15. The system of claim 11, wherein the ICU mortality prediction model is a generalized additive model (GAM).

16. The method of claim 1, wherein the ICU mortality prediction model is trained by:

obtaining, from an electronic medical records database, a plurality of historical records for each of a plurality of historical patients in an ICU;

extracting, from the obtained plurality of historical records, a plurality of different health features for each of the plurality of historical patients;

curating the extracted plurality of different health features to identify a plurality of different historical ICU prediction features, wherein a duration is configured to minimize outlier bias, and wherein admission diagnosis is one of the plurality of different historical ICU prediction features and further wherein curation comprises grouping admission diagnoses into one or more groups using clinical knowledge to minimize misclassification;

training the ICU mortality prediction model using the plurality of different historical ICU prediction features; and

storing the trained ICU mortality prediction model.

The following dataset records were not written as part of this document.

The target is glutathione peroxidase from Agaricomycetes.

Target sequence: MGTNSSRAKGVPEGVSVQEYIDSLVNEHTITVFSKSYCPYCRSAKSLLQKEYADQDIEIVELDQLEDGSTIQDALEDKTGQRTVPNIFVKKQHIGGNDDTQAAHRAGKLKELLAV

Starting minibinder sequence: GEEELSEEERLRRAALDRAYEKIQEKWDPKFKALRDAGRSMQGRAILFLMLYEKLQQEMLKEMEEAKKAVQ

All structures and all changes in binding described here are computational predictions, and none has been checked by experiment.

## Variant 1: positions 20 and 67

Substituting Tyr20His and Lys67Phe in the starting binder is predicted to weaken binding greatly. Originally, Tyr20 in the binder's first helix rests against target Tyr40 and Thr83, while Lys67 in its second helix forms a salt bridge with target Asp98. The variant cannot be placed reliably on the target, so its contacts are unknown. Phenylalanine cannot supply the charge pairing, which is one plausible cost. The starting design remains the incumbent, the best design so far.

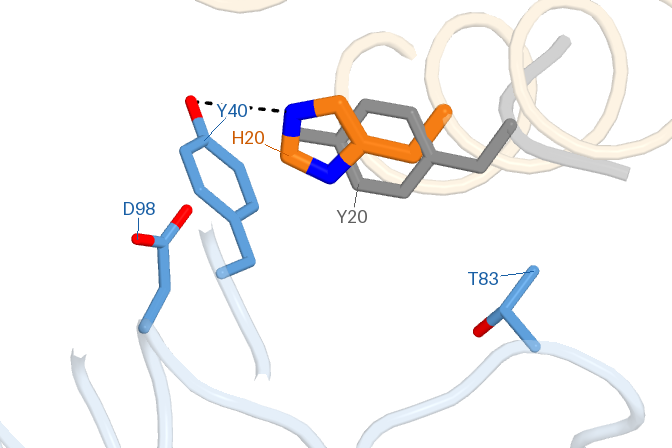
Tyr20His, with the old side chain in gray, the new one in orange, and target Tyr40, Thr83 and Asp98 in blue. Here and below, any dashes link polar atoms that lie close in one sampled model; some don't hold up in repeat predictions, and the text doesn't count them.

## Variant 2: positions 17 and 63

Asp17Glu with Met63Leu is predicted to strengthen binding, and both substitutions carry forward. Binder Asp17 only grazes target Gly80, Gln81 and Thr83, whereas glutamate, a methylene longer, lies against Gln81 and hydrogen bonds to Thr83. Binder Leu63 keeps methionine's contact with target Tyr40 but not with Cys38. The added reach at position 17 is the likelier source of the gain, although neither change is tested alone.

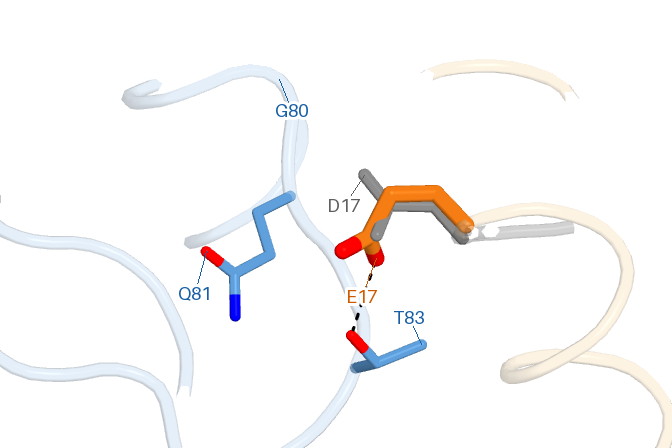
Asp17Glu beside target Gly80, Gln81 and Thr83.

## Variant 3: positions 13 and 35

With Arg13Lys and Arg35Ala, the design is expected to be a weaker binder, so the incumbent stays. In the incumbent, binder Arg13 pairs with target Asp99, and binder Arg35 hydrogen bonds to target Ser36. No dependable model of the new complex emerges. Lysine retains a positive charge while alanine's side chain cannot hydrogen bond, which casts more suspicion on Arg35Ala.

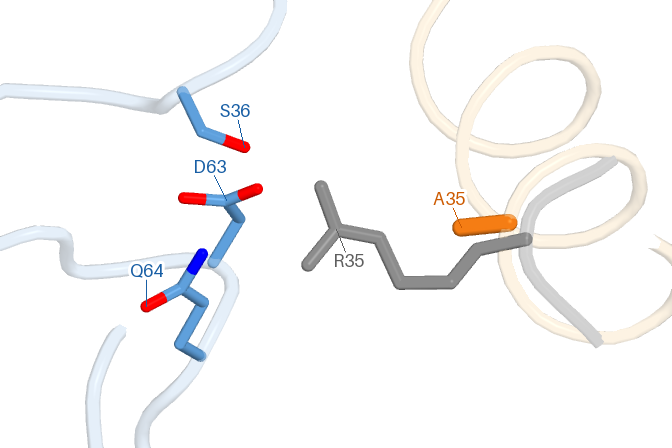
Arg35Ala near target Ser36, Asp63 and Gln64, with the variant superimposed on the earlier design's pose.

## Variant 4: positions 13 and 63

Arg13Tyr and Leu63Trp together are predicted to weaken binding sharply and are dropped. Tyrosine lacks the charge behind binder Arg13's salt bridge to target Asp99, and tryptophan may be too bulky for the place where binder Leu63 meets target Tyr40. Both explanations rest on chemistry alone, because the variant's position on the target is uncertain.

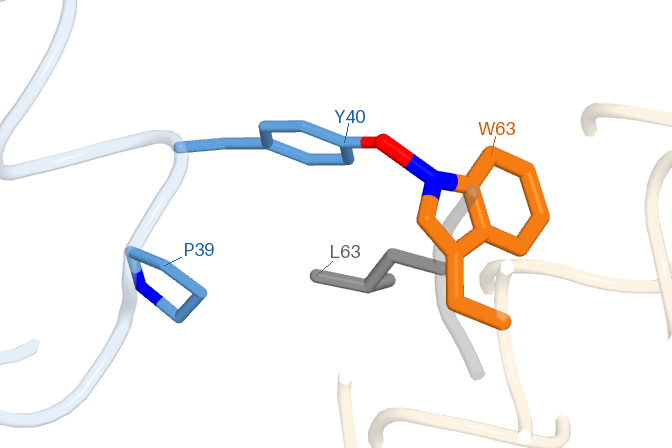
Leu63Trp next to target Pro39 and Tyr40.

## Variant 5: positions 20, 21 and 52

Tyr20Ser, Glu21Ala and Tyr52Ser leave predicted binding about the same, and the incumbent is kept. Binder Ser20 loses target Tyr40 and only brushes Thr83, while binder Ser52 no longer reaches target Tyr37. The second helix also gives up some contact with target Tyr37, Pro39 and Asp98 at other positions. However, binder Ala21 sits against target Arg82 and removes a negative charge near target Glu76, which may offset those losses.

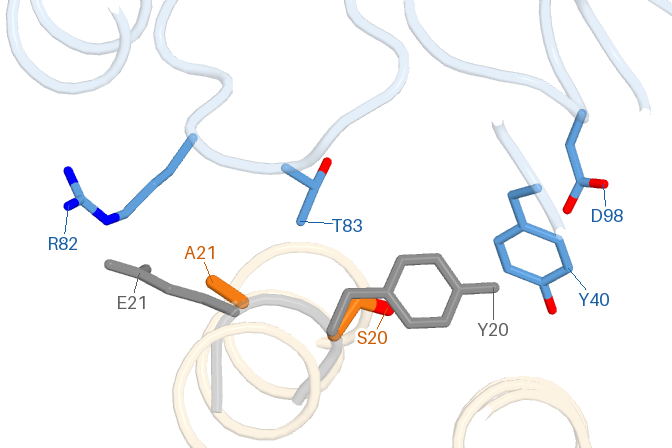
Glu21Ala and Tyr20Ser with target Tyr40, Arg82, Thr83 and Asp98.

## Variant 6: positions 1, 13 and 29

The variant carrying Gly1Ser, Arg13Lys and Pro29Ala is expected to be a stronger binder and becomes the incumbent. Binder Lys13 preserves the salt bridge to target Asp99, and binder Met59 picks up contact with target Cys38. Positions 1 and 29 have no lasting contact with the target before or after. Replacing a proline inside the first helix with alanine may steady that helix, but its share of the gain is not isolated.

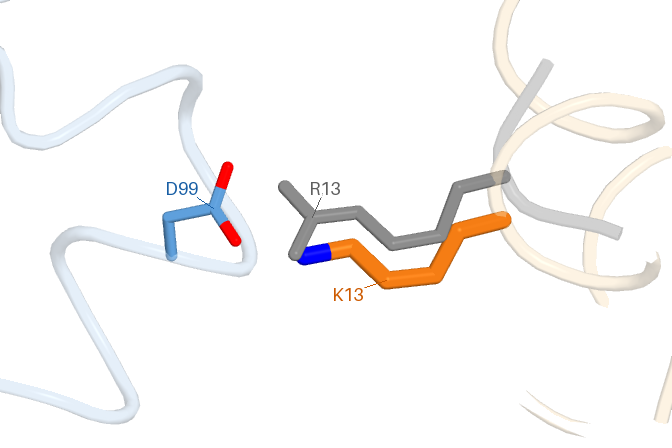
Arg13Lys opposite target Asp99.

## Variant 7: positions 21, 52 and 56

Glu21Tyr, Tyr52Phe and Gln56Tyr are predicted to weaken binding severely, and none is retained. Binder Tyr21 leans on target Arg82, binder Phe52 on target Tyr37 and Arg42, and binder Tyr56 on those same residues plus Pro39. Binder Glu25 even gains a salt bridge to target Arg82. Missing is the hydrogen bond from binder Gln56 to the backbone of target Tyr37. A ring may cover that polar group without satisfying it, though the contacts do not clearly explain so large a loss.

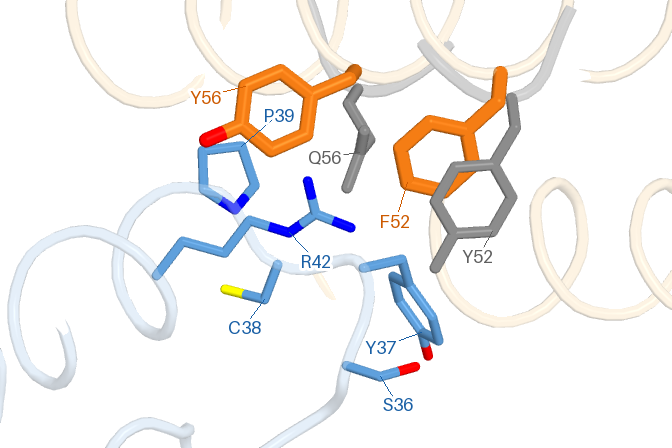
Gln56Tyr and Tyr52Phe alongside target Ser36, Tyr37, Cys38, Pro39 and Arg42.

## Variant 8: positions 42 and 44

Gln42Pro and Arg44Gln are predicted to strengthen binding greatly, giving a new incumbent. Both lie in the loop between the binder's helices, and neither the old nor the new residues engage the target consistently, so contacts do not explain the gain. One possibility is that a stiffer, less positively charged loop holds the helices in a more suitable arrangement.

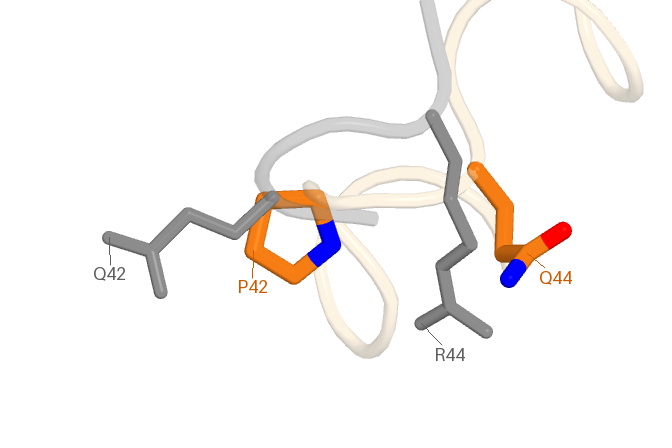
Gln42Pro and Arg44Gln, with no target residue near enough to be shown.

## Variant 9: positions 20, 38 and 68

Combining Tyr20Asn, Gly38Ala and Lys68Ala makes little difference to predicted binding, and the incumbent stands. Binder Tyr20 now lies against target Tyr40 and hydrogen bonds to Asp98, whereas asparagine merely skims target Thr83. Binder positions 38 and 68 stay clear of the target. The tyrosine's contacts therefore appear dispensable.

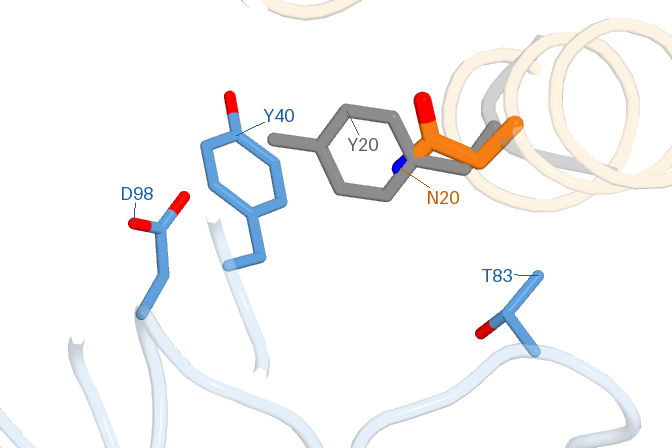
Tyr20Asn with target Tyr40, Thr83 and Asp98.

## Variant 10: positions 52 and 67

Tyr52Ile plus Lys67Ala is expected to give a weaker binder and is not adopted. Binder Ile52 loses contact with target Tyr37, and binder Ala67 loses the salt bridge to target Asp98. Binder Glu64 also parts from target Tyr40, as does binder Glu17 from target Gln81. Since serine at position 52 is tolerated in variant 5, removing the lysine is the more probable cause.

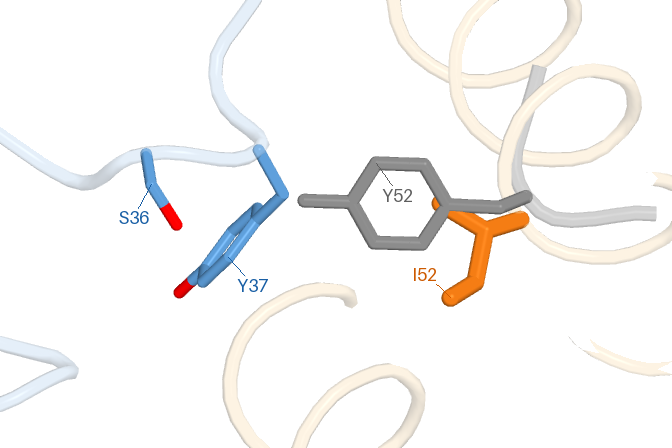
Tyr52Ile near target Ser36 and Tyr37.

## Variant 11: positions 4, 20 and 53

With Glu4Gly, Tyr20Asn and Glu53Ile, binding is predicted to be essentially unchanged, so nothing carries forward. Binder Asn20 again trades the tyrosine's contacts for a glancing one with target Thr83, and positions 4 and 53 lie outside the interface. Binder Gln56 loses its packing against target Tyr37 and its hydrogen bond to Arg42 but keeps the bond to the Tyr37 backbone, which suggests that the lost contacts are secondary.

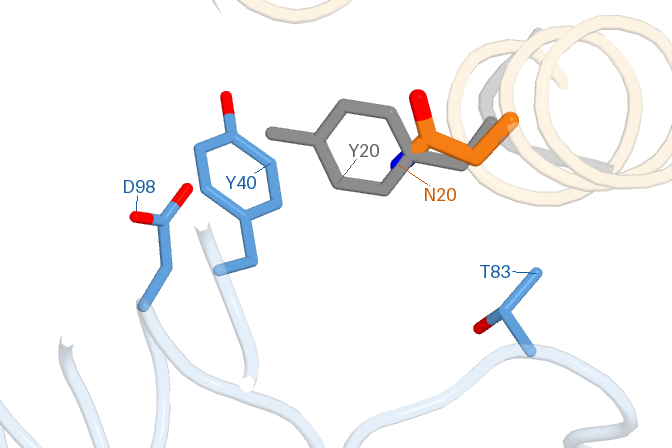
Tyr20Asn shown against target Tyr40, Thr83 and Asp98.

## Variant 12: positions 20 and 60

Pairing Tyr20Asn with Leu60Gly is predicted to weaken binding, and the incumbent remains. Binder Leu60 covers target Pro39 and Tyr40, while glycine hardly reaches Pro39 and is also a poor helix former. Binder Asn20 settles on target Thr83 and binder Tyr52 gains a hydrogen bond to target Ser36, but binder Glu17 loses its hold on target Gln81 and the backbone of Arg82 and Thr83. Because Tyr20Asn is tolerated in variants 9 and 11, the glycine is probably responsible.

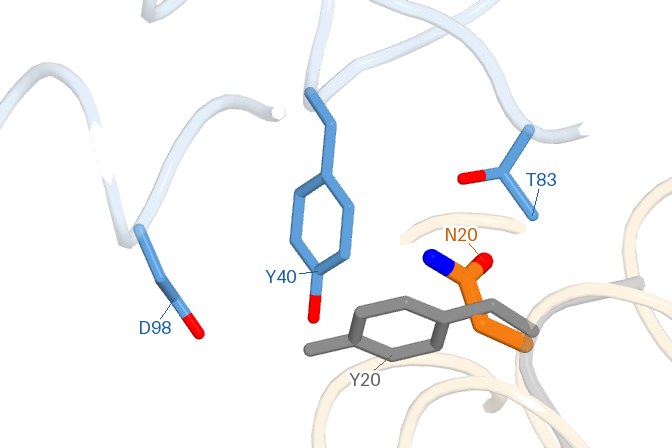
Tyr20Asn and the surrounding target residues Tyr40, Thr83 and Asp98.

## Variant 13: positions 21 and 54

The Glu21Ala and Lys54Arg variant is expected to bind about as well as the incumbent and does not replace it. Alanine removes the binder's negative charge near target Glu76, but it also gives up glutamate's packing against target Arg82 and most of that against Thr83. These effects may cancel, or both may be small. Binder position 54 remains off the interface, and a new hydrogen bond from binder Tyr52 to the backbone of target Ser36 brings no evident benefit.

17. The method of claim 1, further comprising:

presenting, via a user interface, the predicted likelihood of ICU mortality for the patient.

18. The system of claim 11, wherein the ICU mortality prediction model is trained by:

obtaining, from an electronic medical records database, a plurality of historical records for each of a plurality of historical patients in an ICU;

extracting, from the obtained plurality of historical records, a plurality of different health features for each of the plurality of historical patients;

curating the extracted plurality of different health features to identify a plurality of different historical ICU prediction features, wherein the curation is configured to minimize outlier bias, and wherein admission diagnosis is one of the plurality of different historical ICU prediction features and further wherein curation comprises grouping admission diagnoses into one or more groups using clinical knowledge to minimize misclassification;

training the ICU mortality prediction model using the plurality of different historical ICU prediction features; and

storing the trained ICU mortality prediction model.

19. The system of claim 18, wherein:

the different historical ICU prediction features include vital signs, and

the ICU mortality prediction model is further trained by introducing random intercepts and slopes for vital signs over the admission diagnosis groups.

20. The system of claim 11, further comprising:

a user interface configured to provide the predicted likelihood of ICU mortality.